I am trying to enter a combination of numbers and letters in a cell and if it
starts with a 0 (zero) when I hit enter to move to another cell all the 0's
at the beginning
drop off
EX: 0019301C76F5 becomes 19301C76F5

I need all 12 digits in order to sort the way i would like.
Is there a setting to prevent the 0 at the beginning from dropping?
Thank you for any help
Bobby
 
G

GTX

Go into Format Cell and under Number Category change it to Text.

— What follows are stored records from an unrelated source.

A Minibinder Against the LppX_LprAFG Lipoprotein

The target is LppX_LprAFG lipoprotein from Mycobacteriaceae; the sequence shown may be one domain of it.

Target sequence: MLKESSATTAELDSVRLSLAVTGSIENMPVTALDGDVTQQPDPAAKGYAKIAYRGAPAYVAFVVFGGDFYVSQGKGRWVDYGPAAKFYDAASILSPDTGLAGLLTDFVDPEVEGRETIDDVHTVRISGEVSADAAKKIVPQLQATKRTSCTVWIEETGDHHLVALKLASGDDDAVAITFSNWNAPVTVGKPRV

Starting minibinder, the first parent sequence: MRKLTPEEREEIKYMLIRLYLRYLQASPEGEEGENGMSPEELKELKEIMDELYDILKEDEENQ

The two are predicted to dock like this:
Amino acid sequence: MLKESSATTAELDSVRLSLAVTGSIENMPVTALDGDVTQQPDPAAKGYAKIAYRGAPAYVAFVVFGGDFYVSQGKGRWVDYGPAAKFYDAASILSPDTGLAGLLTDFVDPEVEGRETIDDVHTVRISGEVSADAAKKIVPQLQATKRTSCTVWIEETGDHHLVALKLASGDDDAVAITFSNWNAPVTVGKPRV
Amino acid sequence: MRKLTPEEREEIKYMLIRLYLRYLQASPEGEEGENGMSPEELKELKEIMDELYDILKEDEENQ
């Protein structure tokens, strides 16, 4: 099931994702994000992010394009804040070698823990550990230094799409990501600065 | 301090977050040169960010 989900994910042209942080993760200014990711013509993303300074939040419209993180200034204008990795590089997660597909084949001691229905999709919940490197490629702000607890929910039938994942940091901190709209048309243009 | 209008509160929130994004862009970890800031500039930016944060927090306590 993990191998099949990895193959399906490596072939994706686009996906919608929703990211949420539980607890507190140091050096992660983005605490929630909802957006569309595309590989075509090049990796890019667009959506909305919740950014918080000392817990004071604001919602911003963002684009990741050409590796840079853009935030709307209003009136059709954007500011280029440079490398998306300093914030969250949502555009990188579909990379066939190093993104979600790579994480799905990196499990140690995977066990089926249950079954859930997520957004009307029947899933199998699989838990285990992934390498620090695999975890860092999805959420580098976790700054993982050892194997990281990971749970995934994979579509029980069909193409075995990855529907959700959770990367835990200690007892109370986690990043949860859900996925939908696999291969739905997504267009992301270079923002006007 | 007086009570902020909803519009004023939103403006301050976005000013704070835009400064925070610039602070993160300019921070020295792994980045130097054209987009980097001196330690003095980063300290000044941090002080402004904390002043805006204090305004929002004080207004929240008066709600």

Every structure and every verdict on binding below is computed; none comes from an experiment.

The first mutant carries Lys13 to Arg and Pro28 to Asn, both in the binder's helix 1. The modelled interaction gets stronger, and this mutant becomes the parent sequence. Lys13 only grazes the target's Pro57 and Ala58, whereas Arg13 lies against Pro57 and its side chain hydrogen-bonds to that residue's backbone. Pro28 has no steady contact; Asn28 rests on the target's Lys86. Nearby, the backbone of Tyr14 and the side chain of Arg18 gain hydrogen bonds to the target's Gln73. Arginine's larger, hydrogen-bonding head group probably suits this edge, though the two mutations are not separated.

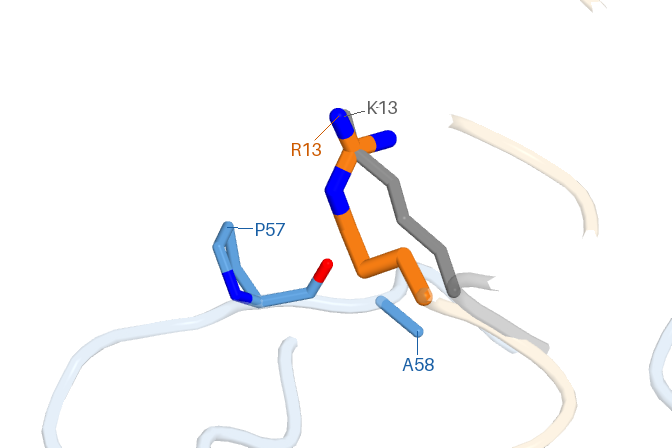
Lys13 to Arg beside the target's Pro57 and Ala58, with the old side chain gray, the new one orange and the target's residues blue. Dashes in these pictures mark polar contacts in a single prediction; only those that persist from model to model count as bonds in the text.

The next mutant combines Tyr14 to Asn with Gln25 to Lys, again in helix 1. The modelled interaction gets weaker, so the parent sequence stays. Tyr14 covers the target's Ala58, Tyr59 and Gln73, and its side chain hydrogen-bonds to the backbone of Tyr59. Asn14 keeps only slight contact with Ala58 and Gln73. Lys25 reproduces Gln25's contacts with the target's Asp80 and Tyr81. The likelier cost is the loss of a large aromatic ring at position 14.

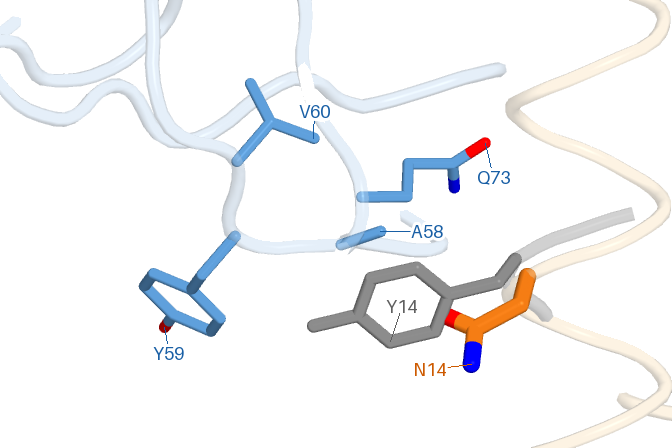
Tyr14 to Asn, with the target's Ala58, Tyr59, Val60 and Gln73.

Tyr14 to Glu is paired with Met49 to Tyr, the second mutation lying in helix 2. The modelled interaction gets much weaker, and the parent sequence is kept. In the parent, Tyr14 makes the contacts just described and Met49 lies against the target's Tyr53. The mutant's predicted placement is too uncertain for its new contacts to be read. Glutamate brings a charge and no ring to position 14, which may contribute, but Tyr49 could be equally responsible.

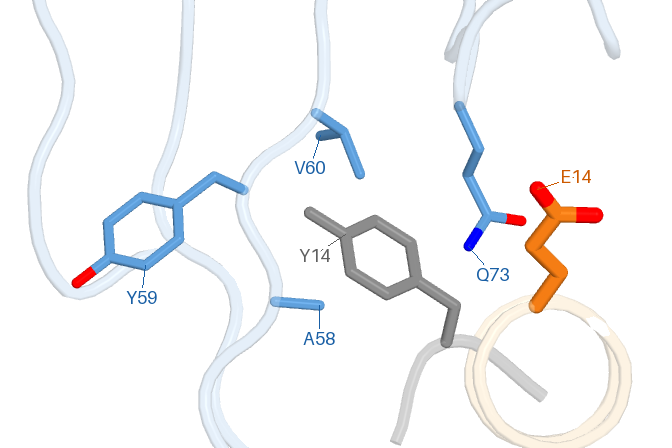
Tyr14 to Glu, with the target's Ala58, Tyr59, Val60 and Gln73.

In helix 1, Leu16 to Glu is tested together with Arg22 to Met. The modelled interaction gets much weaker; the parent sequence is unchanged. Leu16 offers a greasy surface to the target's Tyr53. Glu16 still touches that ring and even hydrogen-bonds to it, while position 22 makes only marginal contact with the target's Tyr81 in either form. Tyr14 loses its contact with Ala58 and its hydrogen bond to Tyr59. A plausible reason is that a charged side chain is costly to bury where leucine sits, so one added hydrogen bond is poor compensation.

This will have the cell display whatever you type in, including the two
leading 0's.
 
J

joeu2004

I am trying to enter a combination of numbers and letters in a cell and ifit
starts with a 0 (zero) when I hit enter to move to another cell all the 0's
at the beginning drop off
EX: 0019301C76F5  becomes  19301C76F5

I think the best way is to enter the data beginning with an apostrophe
('). That tells Excel to treat the data as text. Alternatively, you
could format the cell as Text. But that must be done before you enter
the data.
 
B

bobby02169

Thank you GTx

GTX said:
Go into Format Cell and under Number Category change it to Text.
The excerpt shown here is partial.